Difference between printf("%c",*(*(ptr+i)+x)) and printf("%s",*(*(ptr+i)+x))

Question

I've an array of pointer, When I'm trying this C code getting an error of segmentation fault. What I'm doing wrong here?

  char *ptr[] = {"exam","example","testexample"};
    printf("%c\n",*(*(ptr+2)+7));
    printf("%s\n",*(*(ptr+2)+7));

In output of First print statement giving the expected result

   printf("%c\n",*(*(ptr+2)+7)); 

  m

but the second one instead of giving output of

  mple

is giving

   printf("%s\n",*(*(ptr+2)+7));    Segmentation fault (core dumped)

What I'm doing wrong here?

Answer 1

The problem is the use of the expression *(*(ptr+2)+7) - it is hard to see what it does. That construct is used mostly by beginners who do not know C intimately yet. That is why C has a syntactic sugar for it: *(*(ptr+2)+7) is exactly equivalent to ptr[2][7], which is the form you should be using.

Now, ptr[2][7] clearly is a char, but %s expects a pointer to a char, the first character in a null-terminated string, so let's pass in a pointer to that character:

printf("%s\n", &ptr[2][7]);

Answer 2

((ptr+2)+7) is a char value

So the first statement is correct since "%c" tells printf that first parameter is a char:

printf("%c\n",*(*(ptr+2)+7));

But in the second statement , "%s" tells printf that first parameter is (char *), that is a pointer to a char. That way, when program executes

printf("%s\n",*(*(ptr+2)+7));

looks at the value of ((ptr+2)+7) ( a char value, in this case 'm' ) as if it where a char pointer. That is the reason of the segmentation fault.

So the corrected secon statement would be

printf("%s\n",*(ptr+2)+7);

Hope this helps.

Answer 3

The type of the expression

*(*(ptr+2)+7)

is char. So the first call of printf is correct.

But the second call is incorrect because the format specifier %s expects an argument of the type char *. So the value of the character obtained by the expression *(*(ptr+2)+7) that is the character 'm' (that for example in ASCII has the value 100) is interpreted as an address.

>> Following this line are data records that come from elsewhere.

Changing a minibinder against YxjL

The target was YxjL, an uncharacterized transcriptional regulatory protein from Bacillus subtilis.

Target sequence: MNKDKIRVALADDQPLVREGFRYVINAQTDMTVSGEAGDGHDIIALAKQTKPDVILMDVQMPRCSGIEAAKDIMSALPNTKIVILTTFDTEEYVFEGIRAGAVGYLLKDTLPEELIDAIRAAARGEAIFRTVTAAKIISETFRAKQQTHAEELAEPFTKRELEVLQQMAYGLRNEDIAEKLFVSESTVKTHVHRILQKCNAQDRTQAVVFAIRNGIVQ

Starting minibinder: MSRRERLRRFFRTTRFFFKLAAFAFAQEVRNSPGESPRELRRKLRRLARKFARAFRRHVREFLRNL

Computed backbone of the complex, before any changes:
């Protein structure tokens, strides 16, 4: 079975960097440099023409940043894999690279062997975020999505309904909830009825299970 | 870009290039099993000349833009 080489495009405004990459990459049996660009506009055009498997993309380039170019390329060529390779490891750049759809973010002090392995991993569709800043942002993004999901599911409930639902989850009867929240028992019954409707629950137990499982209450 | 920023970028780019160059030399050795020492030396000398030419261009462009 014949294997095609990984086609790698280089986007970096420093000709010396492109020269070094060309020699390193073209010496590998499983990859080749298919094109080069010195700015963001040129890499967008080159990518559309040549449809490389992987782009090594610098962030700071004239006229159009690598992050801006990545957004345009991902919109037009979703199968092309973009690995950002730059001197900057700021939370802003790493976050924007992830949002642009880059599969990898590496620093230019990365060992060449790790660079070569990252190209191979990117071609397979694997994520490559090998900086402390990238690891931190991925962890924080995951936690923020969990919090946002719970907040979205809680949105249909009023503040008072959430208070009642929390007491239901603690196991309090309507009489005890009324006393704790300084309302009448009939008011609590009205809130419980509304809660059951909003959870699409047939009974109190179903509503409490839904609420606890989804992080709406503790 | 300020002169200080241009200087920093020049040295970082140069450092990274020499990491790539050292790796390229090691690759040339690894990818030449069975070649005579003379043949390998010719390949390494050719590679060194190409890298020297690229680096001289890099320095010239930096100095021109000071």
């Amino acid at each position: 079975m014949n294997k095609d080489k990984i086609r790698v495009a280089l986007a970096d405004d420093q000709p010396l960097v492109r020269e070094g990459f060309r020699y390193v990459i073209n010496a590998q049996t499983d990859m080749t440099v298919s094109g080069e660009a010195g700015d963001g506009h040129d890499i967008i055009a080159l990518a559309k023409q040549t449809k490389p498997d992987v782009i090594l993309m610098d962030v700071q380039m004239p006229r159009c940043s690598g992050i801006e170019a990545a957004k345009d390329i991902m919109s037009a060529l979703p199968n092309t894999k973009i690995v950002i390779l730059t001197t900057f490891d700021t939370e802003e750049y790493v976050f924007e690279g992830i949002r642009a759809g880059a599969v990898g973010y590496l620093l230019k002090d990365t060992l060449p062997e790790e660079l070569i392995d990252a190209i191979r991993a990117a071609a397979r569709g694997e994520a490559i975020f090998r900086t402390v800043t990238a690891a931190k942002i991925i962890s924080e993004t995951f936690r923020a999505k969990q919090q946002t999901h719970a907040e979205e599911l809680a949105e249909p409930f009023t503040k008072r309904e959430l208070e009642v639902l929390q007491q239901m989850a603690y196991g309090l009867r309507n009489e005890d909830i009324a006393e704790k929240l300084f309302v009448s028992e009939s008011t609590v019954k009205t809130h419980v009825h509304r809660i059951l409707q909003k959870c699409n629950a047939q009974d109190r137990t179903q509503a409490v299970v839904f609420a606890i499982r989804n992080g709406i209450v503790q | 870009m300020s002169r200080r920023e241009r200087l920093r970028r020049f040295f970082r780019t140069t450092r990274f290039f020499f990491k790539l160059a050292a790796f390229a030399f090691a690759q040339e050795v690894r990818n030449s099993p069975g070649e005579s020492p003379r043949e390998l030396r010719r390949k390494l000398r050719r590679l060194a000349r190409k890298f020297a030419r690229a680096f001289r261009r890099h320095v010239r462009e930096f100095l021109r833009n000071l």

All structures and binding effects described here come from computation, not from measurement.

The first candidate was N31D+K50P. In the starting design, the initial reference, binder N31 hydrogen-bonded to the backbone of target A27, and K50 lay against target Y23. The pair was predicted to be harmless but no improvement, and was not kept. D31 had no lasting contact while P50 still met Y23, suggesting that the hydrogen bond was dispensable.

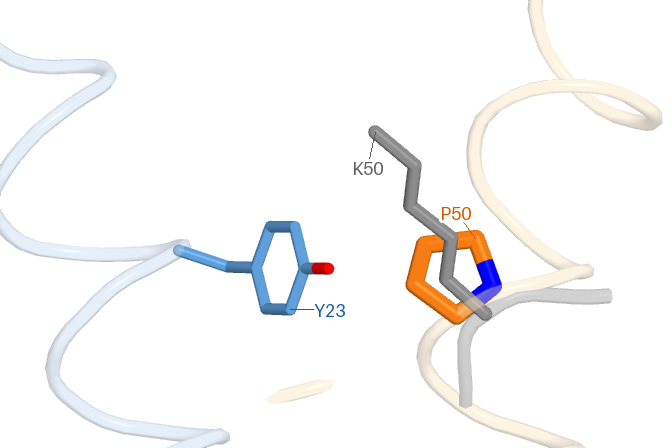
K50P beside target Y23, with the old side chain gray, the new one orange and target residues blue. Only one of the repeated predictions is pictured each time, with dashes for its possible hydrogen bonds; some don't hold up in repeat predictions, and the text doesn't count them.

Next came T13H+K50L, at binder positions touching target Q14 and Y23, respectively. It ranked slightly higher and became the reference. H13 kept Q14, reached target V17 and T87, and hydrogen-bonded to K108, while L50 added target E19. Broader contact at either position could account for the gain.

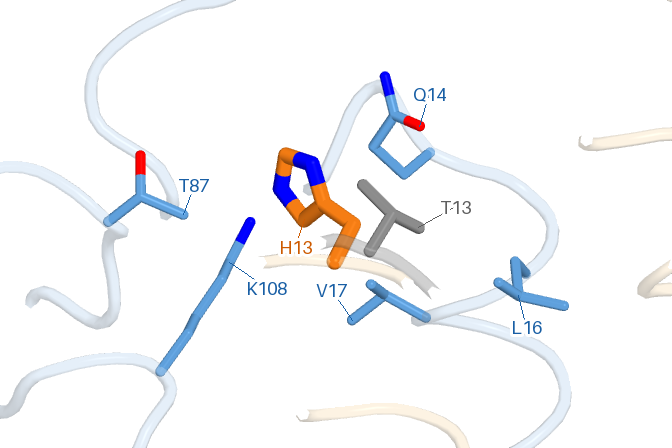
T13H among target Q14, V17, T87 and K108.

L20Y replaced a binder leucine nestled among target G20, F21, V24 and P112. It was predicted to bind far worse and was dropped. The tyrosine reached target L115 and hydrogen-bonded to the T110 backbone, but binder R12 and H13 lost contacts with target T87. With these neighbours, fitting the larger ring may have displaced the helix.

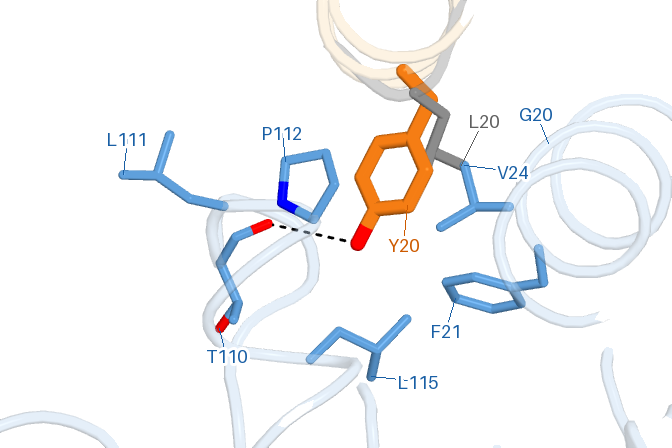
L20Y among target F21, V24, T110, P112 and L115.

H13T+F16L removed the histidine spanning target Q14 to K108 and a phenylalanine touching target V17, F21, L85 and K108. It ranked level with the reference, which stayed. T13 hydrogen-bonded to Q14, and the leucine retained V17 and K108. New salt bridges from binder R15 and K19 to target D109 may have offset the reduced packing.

In the second call just use

*(ptr+2)+7

Here is a demonstrative program

#include <stdio.h>

int main(void) 
{
    char *ptr[] = { "exam", "example", "testexample" };

    printf( "%c\n", *( *( ptr + 2 ) + 7 ) );

    printf( "%s\n", *( ptr + 2 ) + 7 );

    return 0;
}

Its output is

m
mple

Answer 4

Your argument *(*(ptr+2)+7) evaluates to one character with the value 'm', which (on an ASCII-based platform) is the same as the number 109.

When you do

printf("%s\n",*(*(ptr+2)+7));

this is exactly the same as

printf("%s\n",'m');

It gets compiled to machine code that loads the number 109into a register and pushes that register on the stack. It doesn't tellprintfanything about _where it found_ that'm'` -- only that one raw ASCII value gets passed to the function.

printf then tries to interpret the 109 not as a character itself but as a pointer to some characters -- because that's what you asked it to do by writing %s. This, unsurprisingly, goes horribly wrong, since 109 is not the address of anything the program is allowed to access.

If you want to print the tail end of the string, you could instead write

printf("%s\n", *(ptr+2)+7 );

where you don't apply the * operator to the pointer you want to pass.